Der Fischer Lorenz Reisinger zog nach seiner ersten vollen Spielzeit in der höchsten oberösterreichischen Spielklasse und einer Leistung vom Feinsten ein Prachtexemplar an Land - Sieg. A Star was born. Ich wusste, dieses Talent musste ich behutsam aufbauen, darf es nicht durch Dauereinsätze mit 16 Jahren verbrennen. Ein 16-jähriger Rohdiamant kann noch nicht konstant über eine ganze Meisterschaft grandiosen Fußball spielen, aber dieses Spiel zeigte, dass er in ein paar Jahren eine ganz wichtige Fixgröße in der OÖ-Liga sein würde oder sogar einmal im Profifußball Fuß fassen könnte.

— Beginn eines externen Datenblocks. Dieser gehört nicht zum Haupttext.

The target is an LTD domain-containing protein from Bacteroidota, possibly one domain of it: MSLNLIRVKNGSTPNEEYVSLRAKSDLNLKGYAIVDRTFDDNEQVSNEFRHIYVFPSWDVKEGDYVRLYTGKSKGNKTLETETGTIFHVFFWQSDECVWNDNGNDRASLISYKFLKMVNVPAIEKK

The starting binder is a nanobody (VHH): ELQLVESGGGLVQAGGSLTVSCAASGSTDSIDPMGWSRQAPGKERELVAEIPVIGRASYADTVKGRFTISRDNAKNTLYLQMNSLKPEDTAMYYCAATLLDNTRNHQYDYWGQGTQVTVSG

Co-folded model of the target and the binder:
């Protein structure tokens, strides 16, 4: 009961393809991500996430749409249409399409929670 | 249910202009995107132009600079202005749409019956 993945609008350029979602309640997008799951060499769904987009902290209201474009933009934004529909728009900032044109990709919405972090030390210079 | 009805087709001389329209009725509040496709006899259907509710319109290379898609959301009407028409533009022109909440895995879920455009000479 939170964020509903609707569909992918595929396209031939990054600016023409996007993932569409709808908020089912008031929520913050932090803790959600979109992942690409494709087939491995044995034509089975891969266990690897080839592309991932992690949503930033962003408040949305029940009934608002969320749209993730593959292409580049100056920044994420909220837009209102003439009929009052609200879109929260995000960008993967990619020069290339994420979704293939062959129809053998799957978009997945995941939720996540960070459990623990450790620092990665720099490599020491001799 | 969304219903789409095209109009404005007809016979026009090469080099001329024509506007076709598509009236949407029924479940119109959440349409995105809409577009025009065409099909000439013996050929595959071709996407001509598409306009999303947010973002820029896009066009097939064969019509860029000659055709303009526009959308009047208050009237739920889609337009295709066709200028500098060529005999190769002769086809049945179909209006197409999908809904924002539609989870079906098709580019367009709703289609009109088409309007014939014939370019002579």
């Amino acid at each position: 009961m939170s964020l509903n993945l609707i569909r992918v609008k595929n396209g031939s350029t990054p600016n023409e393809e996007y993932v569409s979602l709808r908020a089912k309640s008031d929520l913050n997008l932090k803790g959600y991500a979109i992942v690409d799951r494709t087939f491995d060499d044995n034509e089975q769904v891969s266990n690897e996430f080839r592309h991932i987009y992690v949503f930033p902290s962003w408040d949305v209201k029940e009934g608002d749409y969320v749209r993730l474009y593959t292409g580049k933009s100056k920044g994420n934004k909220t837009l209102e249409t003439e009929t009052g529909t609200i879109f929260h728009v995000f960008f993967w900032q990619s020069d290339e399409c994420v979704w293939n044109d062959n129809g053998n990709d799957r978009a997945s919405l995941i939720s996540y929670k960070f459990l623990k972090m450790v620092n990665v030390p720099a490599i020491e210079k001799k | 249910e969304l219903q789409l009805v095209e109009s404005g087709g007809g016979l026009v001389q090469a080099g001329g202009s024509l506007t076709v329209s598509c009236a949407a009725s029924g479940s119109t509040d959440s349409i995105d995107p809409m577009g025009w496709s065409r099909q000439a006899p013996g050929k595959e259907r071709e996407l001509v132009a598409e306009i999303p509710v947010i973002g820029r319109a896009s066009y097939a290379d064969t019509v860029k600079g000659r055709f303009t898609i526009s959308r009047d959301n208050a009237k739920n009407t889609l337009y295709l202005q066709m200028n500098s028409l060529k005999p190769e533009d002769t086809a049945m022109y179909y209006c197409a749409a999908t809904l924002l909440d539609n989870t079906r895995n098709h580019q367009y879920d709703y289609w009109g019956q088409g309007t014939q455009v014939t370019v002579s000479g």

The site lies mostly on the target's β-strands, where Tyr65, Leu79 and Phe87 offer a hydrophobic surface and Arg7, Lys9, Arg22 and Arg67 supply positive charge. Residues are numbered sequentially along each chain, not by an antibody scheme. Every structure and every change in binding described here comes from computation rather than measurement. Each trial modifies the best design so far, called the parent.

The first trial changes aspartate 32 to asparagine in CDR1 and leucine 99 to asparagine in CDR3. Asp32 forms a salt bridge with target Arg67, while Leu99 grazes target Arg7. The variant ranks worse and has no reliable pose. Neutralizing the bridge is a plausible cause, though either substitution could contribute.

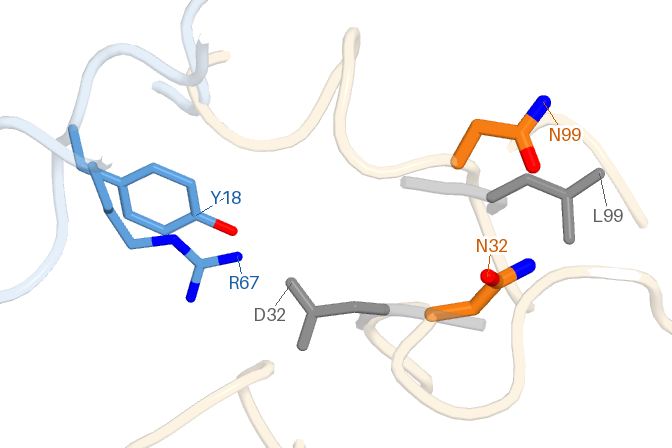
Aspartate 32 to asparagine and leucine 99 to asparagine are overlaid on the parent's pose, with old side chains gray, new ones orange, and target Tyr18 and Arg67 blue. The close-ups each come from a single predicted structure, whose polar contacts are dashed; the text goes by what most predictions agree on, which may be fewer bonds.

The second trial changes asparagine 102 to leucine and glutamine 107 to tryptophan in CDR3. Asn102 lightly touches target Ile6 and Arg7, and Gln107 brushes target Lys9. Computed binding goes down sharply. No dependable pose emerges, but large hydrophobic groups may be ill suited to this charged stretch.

Doch nun ist alles aus – Lorenz hat seinen wichtigsten Abwehrkampf gegen eine Krankheit verloren. Der Ball rollt weiter, auch im Sinne von Lorenz Reisinger. Seine Teamkollegen aus Weißkirchen werden den Abstiegskampf heuer in der 2. Landesliga im Gedenken an Lorenz ab Karsamstag erfolgreich bestreiten. Einer der im Juni bei der Saisonabschlussfeier unter ihnen weilen wird – Lorenz Reisinger, der mit seinem ersten Pflichtspieltor gegen St. Magdalena zum 1:1-Endstand, das ich zufällig auch live erlebt habe, Weißkirchen wieder auf die Erfolgsspur im Abstiegskampf zurück gebracht hat. Unweit der Stätte seines ersten Pflichtspieltors werden wir am Mittwoch von Lorenz Abschied nehmen. Es werden wahrscheinlich auch einige Freunde aus der OÖ-Liga anwesend sein. Aus einer Liga, in die du auf Grund deines Talents, Siegeswillens und deiner Disziplin, mit 16 schon sehr gut gepasst hast. Danke auch, dich als Mensch kennen gelernt zu haben. Den Mythos von der „schwierigen" Weißkirchen-Elf habt du und deine Kollegen vom ersten Training an widerlegt.

 

Menschen treten in unser Leben

und begleiten uns eine Weile.

Einige bleiben für immer,

denn sie hinterlassen ihre Spuren in unseren Herzen.